On 27 Oct 2006, at 13:06, Stevan Harnad wrote:
> Andy's informal test is a good demonstration that google is
> *already* just about good enough for "known-item searching"
> (i.e., where I know the reference I want, and am just
> looking for an OA version of it on the web).
>
> But the real question is: What proportion of a researcher's
> searching and search-needs consist of known-item searching?
> What about open-ended searches on topics, keywords,
> boolean text items, etc.?
Although I can't determine the true proportion "KI search : OE
search", anyone with a repository can find an approximation to it.
Just filter out all the items in the logs which come from Google (the
string '.google.' appears in the referer field).

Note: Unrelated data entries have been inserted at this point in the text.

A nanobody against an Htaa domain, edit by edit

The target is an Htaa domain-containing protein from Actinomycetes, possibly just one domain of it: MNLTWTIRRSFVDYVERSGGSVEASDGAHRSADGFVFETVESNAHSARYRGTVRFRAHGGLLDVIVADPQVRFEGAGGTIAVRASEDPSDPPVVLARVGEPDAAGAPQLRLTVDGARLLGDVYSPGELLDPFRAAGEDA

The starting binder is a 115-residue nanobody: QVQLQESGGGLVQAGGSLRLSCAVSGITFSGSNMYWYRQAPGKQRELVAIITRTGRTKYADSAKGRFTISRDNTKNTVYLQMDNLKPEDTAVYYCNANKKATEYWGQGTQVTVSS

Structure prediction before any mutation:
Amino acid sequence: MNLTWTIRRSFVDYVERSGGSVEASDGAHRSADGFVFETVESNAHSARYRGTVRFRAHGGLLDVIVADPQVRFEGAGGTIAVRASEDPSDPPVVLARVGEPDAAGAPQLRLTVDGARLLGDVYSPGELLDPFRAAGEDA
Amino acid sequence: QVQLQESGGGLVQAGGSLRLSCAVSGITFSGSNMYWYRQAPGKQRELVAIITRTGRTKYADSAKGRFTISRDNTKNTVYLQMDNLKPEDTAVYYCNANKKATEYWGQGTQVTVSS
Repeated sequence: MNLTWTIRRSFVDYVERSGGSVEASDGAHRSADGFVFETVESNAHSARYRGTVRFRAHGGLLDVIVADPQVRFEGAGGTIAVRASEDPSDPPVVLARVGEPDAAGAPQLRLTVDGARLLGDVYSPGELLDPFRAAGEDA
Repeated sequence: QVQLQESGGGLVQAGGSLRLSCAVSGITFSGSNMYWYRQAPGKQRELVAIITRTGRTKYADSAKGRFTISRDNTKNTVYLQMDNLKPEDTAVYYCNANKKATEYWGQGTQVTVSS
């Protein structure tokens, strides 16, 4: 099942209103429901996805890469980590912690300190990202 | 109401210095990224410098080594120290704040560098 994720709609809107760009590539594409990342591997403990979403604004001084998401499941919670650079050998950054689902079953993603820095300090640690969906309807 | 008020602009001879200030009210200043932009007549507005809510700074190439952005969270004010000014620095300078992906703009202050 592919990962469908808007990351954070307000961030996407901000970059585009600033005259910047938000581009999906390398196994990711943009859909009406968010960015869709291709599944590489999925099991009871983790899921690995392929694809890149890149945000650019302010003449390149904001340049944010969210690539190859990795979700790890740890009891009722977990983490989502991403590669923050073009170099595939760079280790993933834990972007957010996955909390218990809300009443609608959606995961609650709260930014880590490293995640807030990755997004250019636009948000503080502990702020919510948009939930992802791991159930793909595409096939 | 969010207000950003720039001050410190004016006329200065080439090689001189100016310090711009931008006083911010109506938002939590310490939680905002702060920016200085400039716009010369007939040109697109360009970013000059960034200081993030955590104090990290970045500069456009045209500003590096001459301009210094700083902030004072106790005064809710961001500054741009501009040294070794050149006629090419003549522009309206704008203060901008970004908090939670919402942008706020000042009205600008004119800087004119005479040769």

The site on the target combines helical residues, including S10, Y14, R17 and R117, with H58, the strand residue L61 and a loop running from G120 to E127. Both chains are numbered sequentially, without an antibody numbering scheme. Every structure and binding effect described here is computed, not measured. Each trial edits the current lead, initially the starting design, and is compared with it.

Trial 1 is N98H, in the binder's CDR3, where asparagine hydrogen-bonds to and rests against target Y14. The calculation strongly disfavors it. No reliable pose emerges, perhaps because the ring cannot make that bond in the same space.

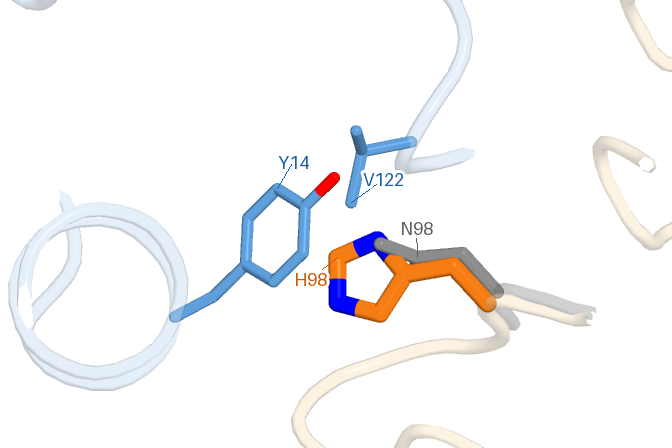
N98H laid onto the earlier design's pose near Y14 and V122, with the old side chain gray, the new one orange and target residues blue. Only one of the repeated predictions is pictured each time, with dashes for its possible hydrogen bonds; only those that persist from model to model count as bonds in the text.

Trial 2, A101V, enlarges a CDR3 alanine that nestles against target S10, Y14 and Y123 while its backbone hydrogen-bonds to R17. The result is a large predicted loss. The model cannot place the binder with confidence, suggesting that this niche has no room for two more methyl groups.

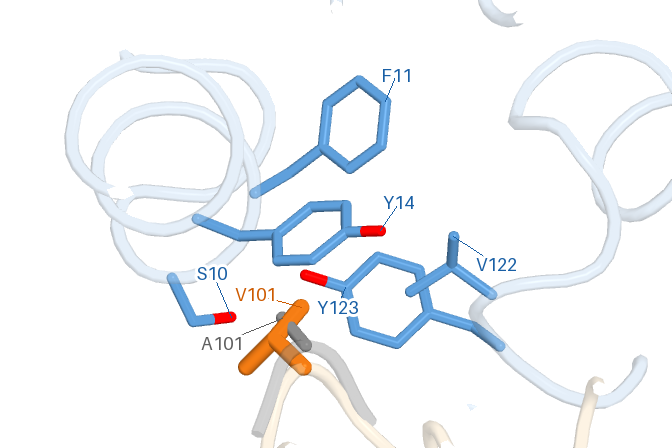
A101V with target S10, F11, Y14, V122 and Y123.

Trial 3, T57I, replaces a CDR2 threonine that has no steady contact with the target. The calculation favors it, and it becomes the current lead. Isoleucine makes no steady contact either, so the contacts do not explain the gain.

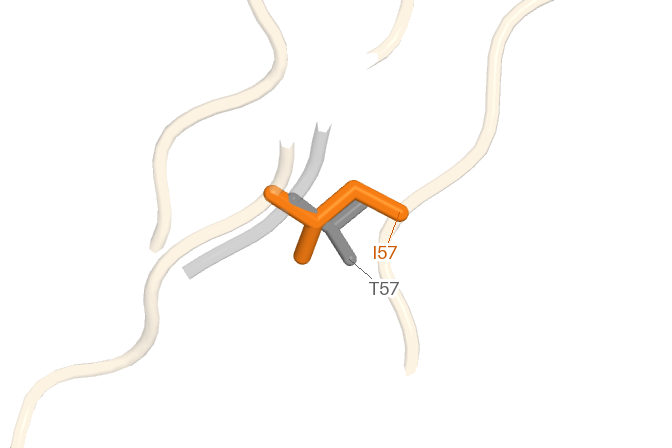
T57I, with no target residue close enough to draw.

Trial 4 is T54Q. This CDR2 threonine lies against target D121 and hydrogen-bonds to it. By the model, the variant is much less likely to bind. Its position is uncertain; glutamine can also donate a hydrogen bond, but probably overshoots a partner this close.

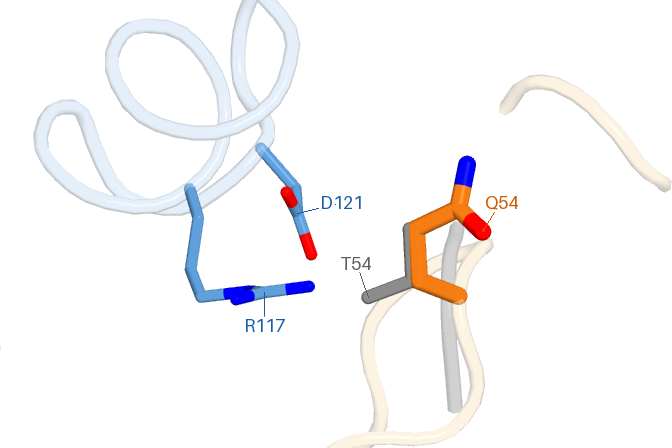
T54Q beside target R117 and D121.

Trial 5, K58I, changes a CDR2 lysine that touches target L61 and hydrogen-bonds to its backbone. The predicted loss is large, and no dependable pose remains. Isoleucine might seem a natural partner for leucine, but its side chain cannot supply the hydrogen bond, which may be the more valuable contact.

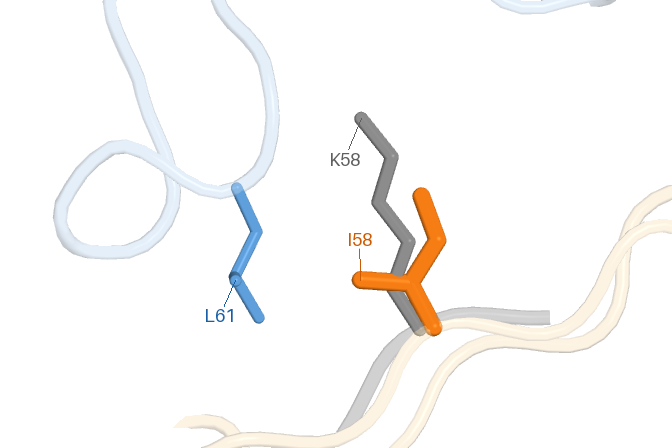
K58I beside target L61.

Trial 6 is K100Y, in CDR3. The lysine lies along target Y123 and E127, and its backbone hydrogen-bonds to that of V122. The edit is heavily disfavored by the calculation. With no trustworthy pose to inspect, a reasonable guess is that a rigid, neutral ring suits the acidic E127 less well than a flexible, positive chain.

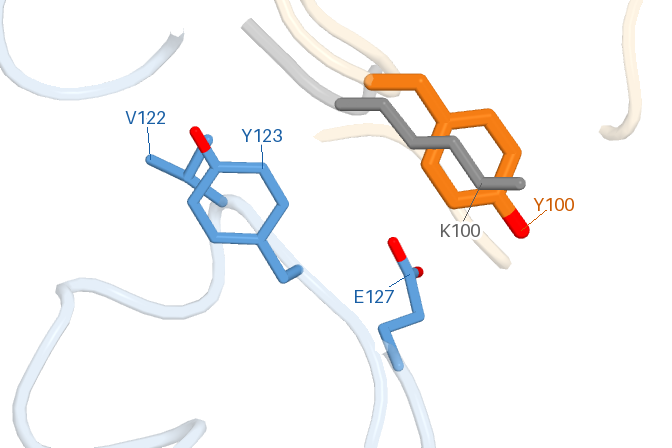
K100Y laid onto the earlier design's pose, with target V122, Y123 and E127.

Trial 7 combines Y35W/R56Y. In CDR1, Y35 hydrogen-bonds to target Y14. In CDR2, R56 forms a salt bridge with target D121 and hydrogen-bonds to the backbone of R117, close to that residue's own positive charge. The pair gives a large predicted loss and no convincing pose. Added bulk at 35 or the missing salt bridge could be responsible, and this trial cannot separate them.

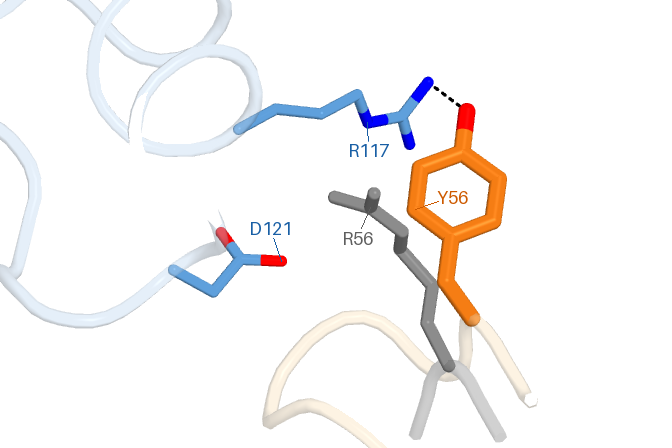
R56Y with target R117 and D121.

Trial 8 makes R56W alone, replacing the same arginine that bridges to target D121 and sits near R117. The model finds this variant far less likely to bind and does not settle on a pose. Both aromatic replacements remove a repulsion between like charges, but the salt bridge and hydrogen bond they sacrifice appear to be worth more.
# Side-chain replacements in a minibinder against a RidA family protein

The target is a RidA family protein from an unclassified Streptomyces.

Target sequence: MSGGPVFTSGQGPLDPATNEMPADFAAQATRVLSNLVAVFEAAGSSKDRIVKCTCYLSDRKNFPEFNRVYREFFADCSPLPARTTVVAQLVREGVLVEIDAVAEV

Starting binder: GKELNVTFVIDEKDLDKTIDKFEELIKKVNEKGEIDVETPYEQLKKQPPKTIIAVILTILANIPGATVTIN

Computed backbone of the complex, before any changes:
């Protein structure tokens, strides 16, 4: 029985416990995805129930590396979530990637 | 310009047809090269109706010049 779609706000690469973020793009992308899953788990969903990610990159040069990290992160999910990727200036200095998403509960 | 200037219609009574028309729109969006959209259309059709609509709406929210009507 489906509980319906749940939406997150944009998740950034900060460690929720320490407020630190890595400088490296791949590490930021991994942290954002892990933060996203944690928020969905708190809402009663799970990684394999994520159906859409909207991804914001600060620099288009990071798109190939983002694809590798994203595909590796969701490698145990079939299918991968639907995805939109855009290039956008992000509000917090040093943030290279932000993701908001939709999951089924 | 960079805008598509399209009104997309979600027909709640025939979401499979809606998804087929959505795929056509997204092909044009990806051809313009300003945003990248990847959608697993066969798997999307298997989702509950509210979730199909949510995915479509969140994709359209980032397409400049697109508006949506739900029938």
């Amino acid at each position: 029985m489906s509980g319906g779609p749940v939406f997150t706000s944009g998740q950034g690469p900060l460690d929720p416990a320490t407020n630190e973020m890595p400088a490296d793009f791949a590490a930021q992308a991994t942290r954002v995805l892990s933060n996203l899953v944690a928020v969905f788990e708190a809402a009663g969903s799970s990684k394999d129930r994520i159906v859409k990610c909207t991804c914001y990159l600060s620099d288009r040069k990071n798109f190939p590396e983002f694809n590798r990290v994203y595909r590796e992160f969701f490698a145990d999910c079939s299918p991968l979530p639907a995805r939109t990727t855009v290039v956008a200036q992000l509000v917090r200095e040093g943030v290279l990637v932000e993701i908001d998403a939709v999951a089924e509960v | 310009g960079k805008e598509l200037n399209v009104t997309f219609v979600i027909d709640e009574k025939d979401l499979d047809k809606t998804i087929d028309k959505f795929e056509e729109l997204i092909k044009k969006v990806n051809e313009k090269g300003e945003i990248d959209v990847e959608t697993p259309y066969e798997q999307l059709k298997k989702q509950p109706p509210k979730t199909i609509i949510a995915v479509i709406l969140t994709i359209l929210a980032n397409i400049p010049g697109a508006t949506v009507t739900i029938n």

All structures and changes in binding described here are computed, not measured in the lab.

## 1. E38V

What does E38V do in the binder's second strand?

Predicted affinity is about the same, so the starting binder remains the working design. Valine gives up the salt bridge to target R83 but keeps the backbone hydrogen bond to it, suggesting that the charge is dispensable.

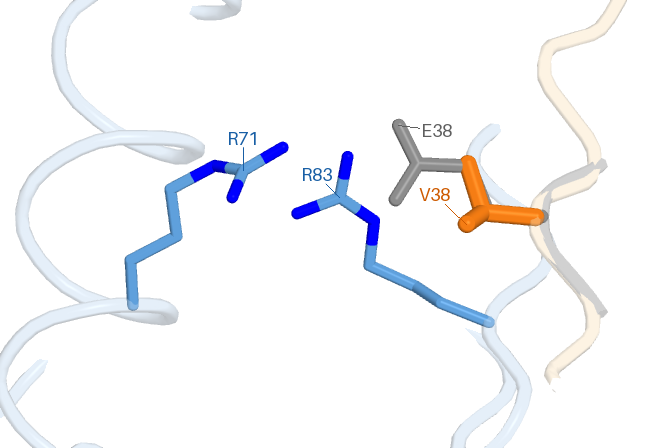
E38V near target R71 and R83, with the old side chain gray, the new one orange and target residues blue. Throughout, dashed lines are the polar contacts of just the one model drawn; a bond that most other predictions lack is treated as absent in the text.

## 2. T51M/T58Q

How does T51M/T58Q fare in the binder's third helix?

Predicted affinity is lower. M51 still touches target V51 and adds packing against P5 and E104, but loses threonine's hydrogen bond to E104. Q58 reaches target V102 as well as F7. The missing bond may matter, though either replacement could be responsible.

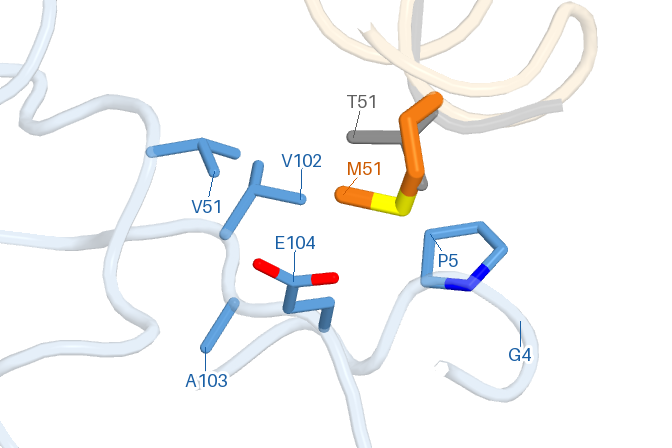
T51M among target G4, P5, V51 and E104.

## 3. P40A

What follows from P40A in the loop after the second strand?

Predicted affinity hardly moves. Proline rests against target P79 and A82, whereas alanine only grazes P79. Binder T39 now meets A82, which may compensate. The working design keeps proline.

I have created a file
of 30000 google searches that led to either the ECS or the
Southampton repositories over a 6-week period last year.
The vast majority (>99%) of these appear to be open ended searches
(although it may be difficult to differentiate between a focused OE
search and a known item search).
It should be possible to revisit Andy's experiment and to use these
terms as real OE search queries that historically resolved to an
eprint via Google.
We could then look at the ranking of the eprint that was delivered
via Google and compare it to the ranking within the OpenDOAR CSE.
That should tell us something more about the behaviour of Google with
respect to the literature in repositories.